A native Icelander who grew up in a remote East Iceland fjord, Óskar Bragi Stefánsson built a global platform proving that one of the world’s smallest languages has a future.
There is a moment, somewhere between a first halting Icelandic sentence and the realization that an entirely new world has opened up, when a student understands what they have actually signed up for. Not just vocabulary or verb conjugations. History. Culture. A thousand years of stories told in a language that has barely changed since the Vikings first settled a volcanic island in the North Atlantic. Óskar Bragi Stefánsson has watched that moment happen more than a thousand times. And every single time, he says, it still means something.

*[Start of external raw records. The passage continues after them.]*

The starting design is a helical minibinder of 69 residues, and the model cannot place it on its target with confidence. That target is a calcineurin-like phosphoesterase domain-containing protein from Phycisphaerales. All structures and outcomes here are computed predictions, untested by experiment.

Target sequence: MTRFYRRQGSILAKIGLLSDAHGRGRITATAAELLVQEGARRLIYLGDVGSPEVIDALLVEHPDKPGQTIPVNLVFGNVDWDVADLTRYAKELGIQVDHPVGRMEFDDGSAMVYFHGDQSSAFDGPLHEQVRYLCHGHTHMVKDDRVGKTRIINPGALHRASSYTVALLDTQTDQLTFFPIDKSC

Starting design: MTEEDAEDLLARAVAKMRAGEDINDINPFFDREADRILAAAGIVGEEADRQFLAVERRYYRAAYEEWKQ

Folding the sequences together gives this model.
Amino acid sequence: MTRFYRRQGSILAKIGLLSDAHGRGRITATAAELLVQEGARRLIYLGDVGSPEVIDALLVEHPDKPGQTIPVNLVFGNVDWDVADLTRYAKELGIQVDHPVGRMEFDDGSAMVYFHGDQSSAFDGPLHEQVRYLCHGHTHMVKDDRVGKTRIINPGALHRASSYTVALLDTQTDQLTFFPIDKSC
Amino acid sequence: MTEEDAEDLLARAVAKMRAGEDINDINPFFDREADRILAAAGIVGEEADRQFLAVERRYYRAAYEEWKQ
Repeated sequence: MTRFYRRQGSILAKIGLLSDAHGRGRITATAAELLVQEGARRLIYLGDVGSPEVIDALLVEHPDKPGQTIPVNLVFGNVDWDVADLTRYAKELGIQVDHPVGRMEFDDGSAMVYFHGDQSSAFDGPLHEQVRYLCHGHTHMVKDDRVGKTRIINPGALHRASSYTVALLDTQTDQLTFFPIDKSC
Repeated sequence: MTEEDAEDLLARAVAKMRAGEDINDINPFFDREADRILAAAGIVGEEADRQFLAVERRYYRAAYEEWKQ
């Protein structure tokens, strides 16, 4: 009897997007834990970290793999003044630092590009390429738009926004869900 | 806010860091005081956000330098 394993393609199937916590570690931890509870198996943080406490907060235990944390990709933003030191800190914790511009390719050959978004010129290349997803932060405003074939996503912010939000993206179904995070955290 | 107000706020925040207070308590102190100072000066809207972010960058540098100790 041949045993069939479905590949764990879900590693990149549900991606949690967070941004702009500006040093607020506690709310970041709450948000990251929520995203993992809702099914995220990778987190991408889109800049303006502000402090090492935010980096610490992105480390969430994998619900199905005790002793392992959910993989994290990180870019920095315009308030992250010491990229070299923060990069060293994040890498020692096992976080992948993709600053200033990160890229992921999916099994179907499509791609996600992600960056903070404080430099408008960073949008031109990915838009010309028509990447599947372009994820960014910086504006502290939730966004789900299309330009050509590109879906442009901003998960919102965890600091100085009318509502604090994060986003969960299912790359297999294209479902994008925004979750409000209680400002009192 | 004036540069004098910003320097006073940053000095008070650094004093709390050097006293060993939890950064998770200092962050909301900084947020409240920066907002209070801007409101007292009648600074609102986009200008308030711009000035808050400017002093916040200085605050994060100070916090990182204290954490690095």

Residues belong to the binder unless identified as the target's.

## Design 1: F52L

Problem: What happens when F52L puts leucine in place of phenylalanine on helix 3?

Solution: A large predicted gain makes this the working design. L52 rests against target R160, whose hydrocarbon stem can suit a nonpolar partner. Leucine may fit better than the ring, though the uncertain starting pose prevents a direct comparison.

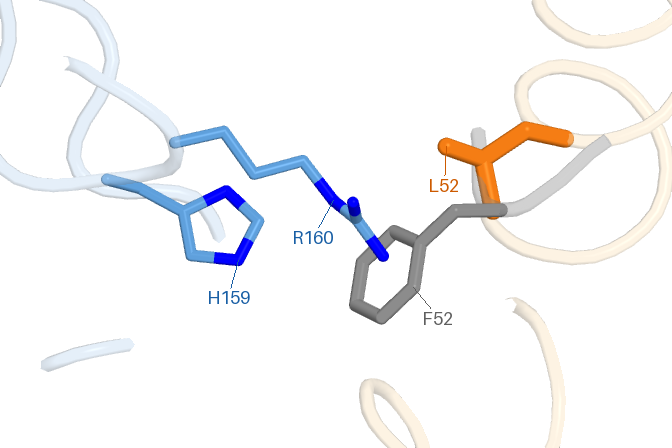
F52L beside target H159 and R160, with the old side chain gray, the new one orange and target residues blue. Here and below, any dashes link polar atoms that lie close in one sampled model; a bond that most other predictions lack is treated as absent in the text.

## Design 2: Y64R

A Language Worth Fighting For
Icelandic is spoken by roughly 370,000 people worldwide, making it one of the smallest living languages on the planet. It faces real pressure from English dominance, digital culture, and the quiet erosion that comes when a language is simply not seen as practical. For many outsiders, it is also considered nearly impossible to learn, a reputation built on complex grammar, unfamiliar sounds, and a near-total absence of quality learning resources.
Óskar grew up in Seyðisfjörður, a small town tucked into a fjord on the eastern coast of Iceland. It is the kind of place that shapes a person’s relationship with language before they are old enough to name it. He began teaching Icelandic online in 2014, years before the concept had any real infrastructure behind it. A decade later, that work had a name: Speak Viking.
Building Something That Did Not Exist
There were few real options for someone who wanted to learn Icelandic outside of a classroom — and even fewer that felt alive. Óskar found that he loved changing that, opening the language up to people who had no obvious way in. Speak Viking grew from that.
Speak Viking offers beginner through B2 level online courses, one-on-one Zoom lessons, and digital products, all organized around a single guiding philosophy: conversation first, culture forward. Grammar is not ignored, but it is never the point of entry. The point of entry is the language as it is actually lived, spoken, and felt by the people who grew up with it.
That approach, taught by a native Icelander who genuinely cares whether students can hold a real conversation, does not exist anywhere else at this scale. It is not a feature of the platform. It is the entire foundation.

From One Fjord to Thirty Countries
What Óskar built, he built without a large team, a marketing budget, or institutional backing. He built it with an internet connection, a decade of teaching experience, and a belief that the right students would find him if the work was honest.
They did. Speak Viking now serves more than 1,000 students from over 30 countries, with a community of 43,000 followers across multiple platforms — people from every corner of the world who chose, entirely on their own terms, to spend their time learning one of the smallest languages on earth.
“Icelandic isn’t just a language,” Óskar has said. “It’s a living connection to a thousand years of history. Every person who learns it is keeping something alive that the world can’t afford to lose.”
The Person Behind The Platform
Óskar is a native Icelander who occasionally swims in the Atlantic, takes his coffee seriously, and can talk about movies for longer than most people have patience for. He grew up in Seyðisfjörður, has a daughter in Reykjavík he loves spending time with, and has spoken Icelandic his entire life — which means his students aren’t just learning a language, they’re learning it from someone who lives inside it.
That’s what makes the difference. Culture isn’t a supplement to the lessons. It’s where the lessons come from.

A Small Language With A Global Future
The story of Speak Viking is, in one sense, a straightforward entrepreneurial story: one person identified a gap, built a solution, and found an audience. But it is also something rarer. It is the story of a person who looked at something fragile and decided to protect it — not through institutions or policy, but through genuine human connection, one student at a time.
Every learner who works through a Speak Viking course, books a Zoom lesson, or downloads a digital resource is part of something larger than a language class. In a world where small languages disappear with little fanfare, each one matters more than most people realize.
Óskar Stefánsson started this from a fjord at the edge of the world. The world, it turns out, was listening.